### SUPPLIED RECORDS

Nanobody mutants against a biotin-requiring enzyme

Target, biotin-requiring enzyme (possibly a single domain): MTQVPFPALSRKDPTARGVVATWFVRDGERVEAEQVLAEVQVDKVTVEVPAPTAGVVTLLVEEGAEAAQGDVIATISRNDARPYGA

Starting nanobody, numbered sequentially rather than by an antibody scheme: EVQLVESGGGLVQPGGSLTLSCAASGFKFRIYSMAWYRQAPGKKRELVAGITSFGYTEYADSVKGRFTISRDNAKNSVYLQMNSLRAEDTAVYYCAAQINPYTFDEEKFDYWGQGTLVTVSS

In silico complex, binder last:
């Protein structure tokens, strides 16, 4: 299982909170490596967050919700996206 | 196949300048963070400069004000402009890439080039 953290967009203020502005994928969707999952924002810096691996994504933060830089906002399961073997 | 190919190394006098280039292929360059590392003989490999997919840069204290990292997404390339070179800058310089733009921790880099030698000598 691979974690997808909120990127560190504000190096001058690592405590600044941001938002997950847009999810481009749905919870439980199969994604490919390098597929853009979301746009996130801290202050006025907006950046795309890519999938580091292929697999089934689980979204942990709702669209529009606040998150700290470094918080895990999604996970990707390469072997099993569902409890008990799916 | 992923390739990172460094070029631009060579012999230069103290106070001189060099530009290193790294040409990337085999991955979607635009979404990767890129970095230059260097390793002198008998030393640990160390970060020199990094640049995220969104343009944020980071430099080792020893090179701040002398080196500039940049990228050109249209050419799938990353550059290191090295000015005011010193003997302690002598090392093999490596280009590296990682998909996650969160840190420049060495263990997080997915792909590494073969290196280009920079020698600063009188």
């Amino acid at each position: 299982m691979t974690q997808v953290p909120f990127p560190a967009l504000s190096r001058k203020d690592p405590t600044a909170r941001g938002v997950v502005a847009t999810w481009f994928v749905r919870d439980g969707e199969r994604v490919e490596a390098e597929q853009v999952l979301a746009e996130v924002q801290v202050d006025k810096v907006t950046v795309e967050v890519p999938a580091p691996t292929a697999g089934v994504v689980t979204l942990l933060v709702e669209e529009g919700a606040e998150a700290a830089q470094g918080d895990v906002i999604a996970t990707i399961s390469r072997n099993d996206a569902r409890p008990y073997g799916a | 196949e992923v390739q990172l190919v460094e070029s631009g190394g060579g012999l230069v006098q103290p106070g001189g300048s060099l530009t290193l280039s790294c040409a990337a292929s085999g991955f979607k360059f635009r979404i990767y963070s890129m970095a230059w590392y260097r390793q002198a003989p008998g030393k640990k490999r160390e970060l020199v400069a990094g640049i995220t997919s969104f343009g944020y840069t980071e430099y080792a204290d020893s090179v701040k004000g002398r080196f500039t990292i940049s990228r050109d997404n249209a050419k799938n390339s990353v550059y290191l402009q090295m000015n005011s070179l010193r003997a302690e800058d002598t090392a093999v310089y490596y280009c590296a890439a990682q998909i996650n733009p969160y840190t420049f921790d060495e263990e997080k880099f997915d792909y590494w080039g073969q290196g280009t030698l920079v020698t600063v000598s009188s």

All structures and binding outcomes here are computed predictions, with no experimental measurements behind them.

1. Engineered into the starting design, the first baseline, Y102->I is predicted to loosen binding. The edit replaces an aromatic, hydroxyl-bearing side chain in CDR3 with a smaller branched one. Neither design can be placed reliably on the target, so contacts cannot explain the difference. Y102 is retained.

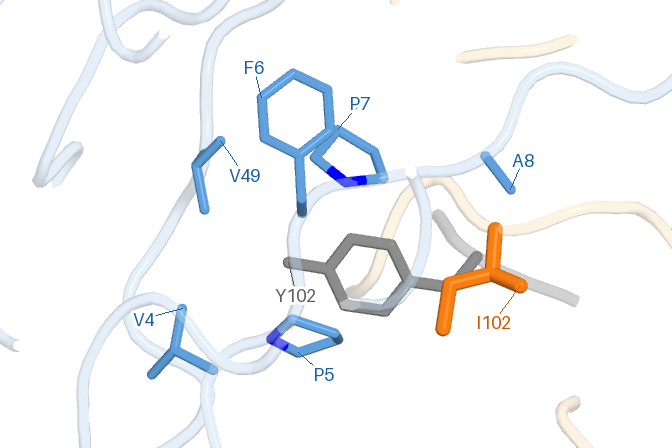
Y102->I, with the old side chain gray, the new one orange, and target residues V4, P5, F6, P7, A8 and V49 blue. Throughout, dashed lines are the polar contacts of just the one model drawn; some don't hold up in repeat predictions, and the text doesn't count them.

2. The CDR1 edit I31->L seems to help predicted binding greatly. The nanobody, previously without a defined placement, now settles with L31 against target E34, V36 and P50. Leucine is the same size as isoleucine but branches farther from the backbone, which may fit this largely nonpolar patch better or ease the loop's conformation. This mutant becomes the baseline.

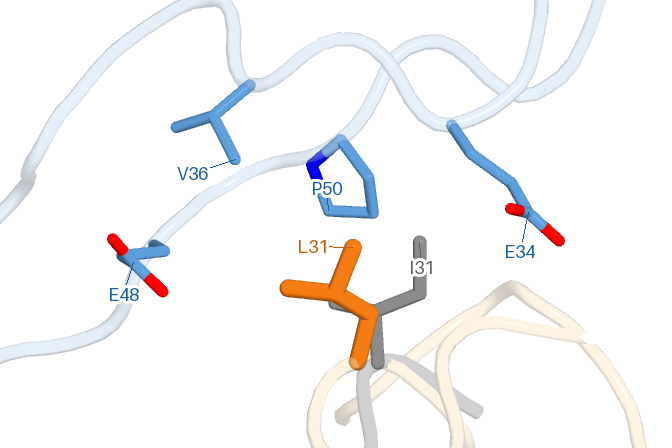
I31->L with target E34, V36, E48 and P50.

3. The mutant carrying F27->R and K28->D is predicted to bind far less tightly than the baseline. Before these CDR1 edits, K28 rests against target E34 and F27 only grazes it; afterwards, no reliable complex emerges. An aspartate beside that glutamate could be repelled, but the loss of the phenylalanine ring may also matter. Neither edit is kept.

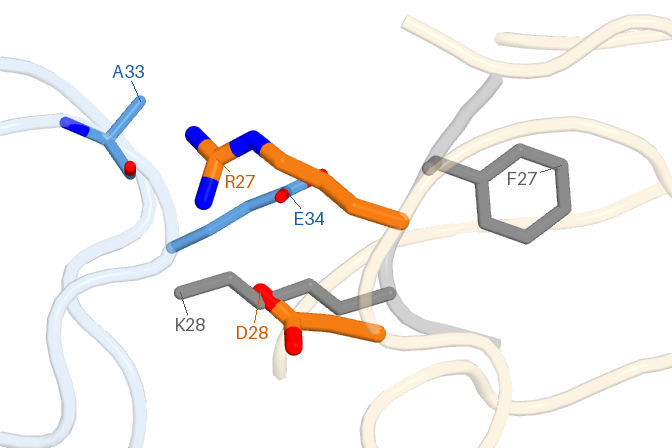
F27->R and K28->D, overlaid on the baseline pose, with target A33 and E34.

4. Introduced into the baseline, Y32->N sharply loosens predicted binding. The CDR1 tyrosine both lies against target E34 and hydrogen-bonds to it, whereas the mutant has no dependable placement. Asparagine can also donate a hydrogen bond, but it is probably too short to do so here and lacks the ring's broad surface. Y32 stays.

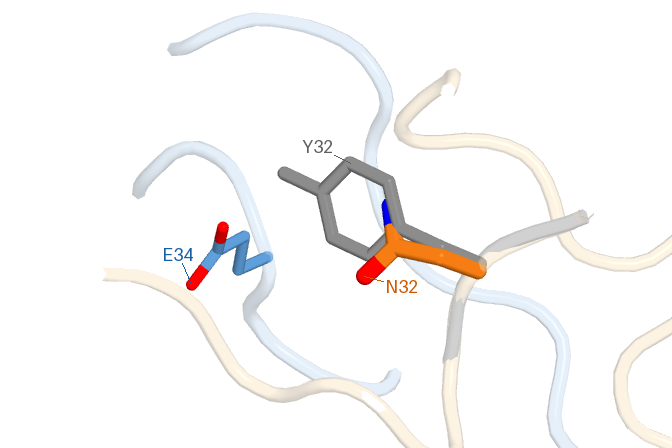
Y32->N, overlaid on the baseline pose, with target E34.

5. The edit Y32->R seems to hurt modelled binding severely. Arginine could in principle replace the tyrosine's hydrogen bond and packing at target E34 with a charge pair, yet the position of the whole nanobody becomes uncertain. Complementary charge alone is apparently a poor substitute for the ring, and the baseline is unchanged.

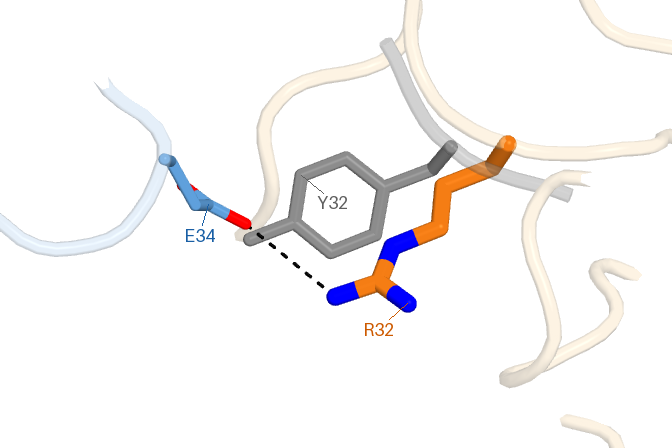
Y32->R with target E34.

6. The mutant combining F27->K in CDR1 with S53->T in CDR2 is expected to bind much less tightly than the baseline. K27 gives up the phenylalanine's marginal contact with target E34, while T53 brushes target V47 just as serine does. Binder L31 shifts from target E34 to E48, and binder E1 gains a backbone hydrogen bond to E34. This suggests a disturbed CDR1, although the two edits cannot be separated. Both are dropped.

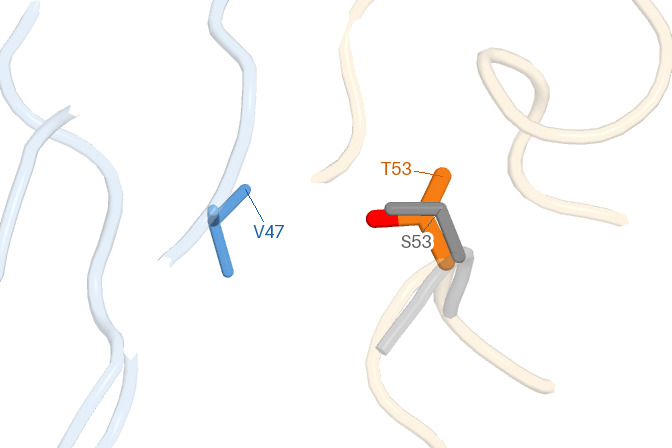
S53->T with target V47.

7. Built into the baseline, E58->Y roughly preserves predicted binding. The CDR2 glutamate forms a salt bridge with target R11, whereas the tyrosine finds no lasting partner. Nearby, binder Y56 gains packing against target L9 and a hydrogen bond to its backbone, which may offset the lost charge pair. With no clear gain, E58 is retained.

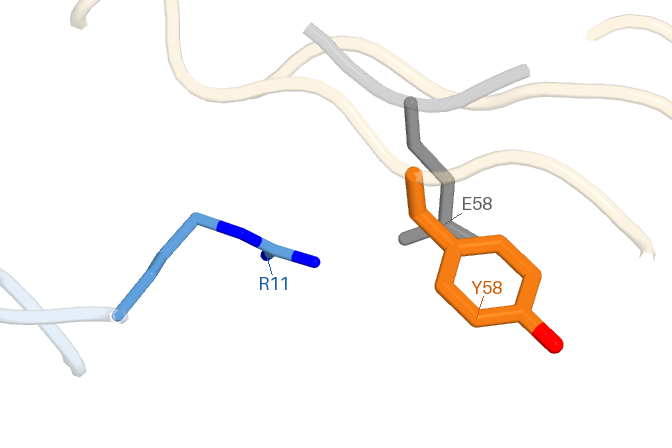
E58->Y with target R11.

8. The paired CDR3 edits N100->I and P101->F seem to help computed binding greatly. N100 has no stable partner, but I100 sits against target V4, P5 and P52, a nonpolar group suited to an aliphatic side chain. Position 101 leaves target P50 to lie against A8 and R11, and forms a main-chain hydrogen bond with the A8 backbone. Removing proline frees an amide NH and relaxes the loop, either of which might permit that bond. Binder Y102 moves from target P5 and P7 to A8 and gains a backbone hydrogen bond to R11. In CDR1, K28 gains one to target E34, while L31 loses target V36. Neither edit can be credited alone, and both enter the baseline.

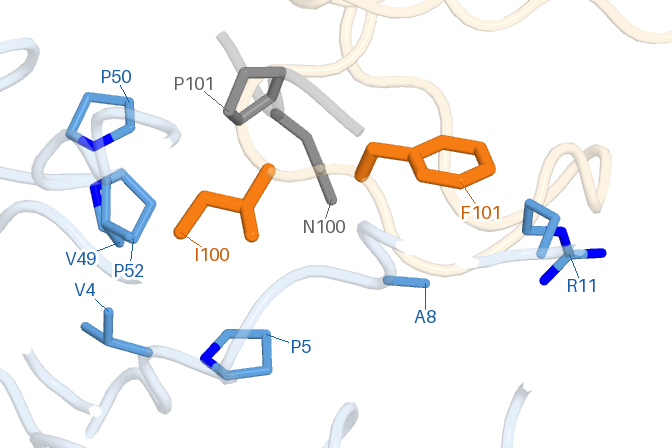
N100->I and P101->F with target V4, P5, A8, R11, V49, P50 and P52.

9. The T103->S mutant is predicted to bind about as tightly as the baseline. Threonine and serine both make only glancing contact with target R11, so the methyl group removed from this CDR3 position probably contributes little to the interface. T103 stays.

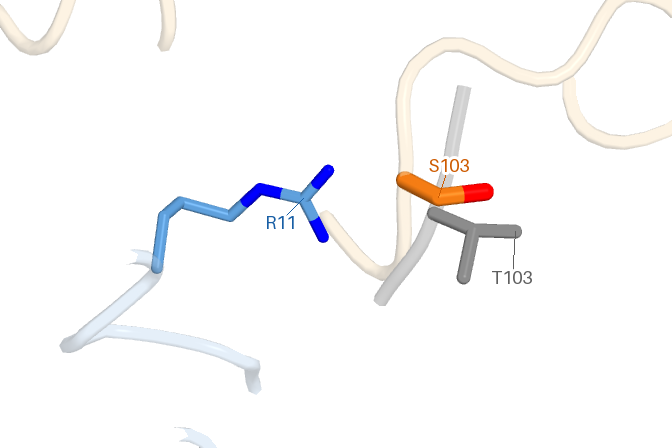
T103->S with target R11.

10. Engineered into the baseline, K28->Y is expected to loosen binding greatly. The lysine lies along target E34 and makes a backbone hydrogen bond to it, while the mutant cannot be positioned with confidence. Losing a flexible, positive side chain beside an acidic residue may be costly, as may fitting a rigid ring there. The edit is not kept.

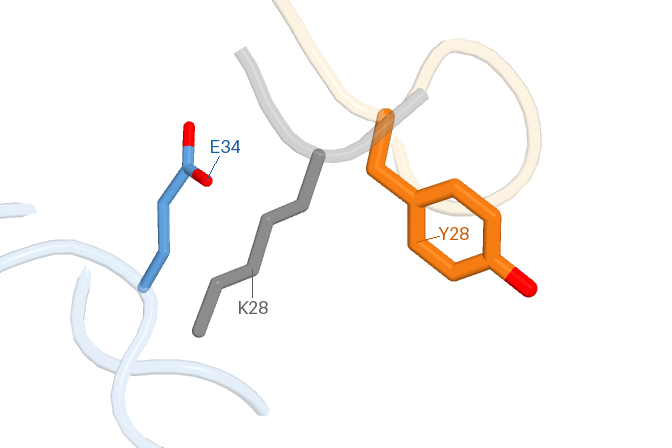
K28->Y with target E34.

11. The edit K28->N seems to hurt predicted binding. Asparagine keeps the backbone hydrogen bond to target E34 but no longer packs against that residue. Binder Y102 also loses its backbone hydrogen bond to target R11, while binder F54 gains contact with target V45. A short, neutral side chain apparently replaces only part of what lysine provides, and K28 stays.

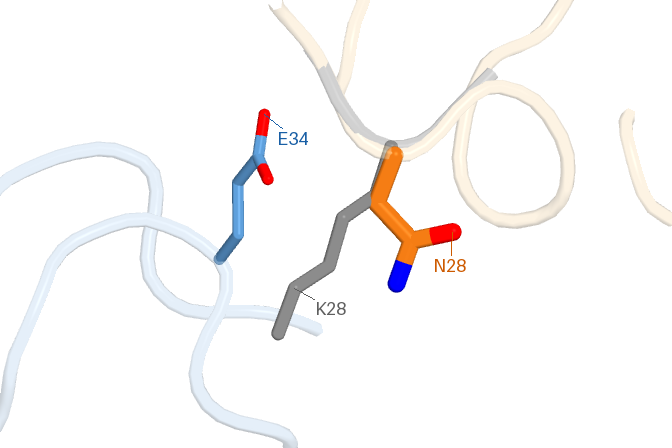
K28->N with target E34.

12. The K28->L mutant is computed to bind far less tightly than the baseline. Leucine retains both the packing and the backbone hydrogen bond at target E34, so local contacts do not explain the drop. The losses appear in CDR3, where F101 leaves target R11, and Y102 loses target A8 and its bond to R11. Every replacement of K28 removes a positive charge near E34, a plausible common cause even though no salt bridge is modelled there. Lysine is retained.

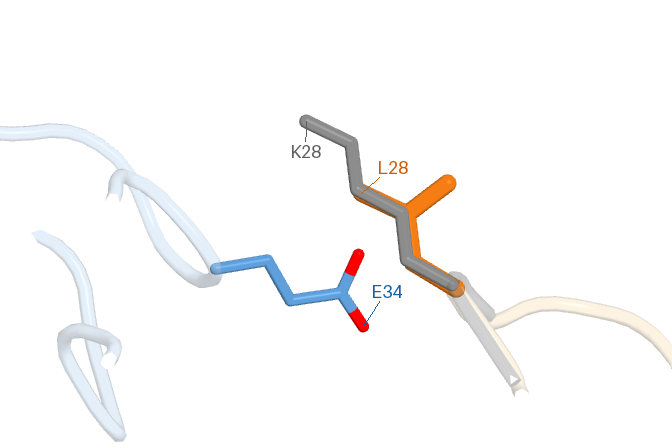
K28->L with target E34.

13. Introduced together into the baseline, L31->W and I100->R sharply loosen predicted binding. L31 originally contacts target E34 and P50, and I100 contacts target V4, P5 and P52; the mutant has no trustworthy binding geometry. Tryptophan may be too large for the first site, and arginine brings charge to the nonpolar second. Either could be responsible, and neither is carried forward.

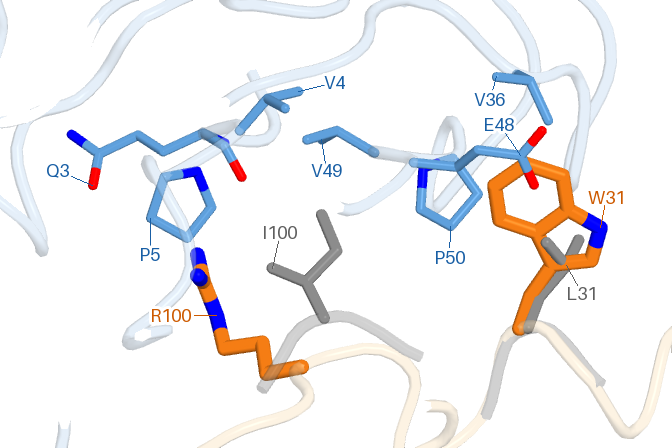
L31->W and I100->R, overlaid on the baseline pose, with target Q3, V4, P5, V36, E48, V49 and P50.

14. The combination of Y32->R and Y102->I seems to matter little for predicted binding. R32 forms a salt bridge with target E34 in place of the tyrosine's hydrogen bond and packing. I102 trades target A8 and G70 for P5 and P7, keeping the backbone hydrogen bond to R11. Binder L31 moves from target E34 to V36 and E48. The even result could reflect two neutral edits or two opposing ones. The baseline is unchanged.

### REQUIRED WORK
Exact copy, pictures excluded: every line above from the one containing "Y32->R with target E34." to the one containing "S53->T with target V47.", inclusive, and nothing more.

### SOLUTION TO THE PROBLEM
Y32->R with target E34.

6. The mutant combining F27->K in CDR1 with S53->T in CDR2 is expected to bind much less tightly than the baseline. K27 gives up the phenylalanine's marginal contact with target E34, while T53 brushes target V47 just as serine does. Binder L31 shifts from target E34 to E48, and binder E1 gains a backbone hydrogen bond to E34. This suggests a disturbed CDR1, although the two edits cannot be separated. Both are dropped.

S53->T with target V47.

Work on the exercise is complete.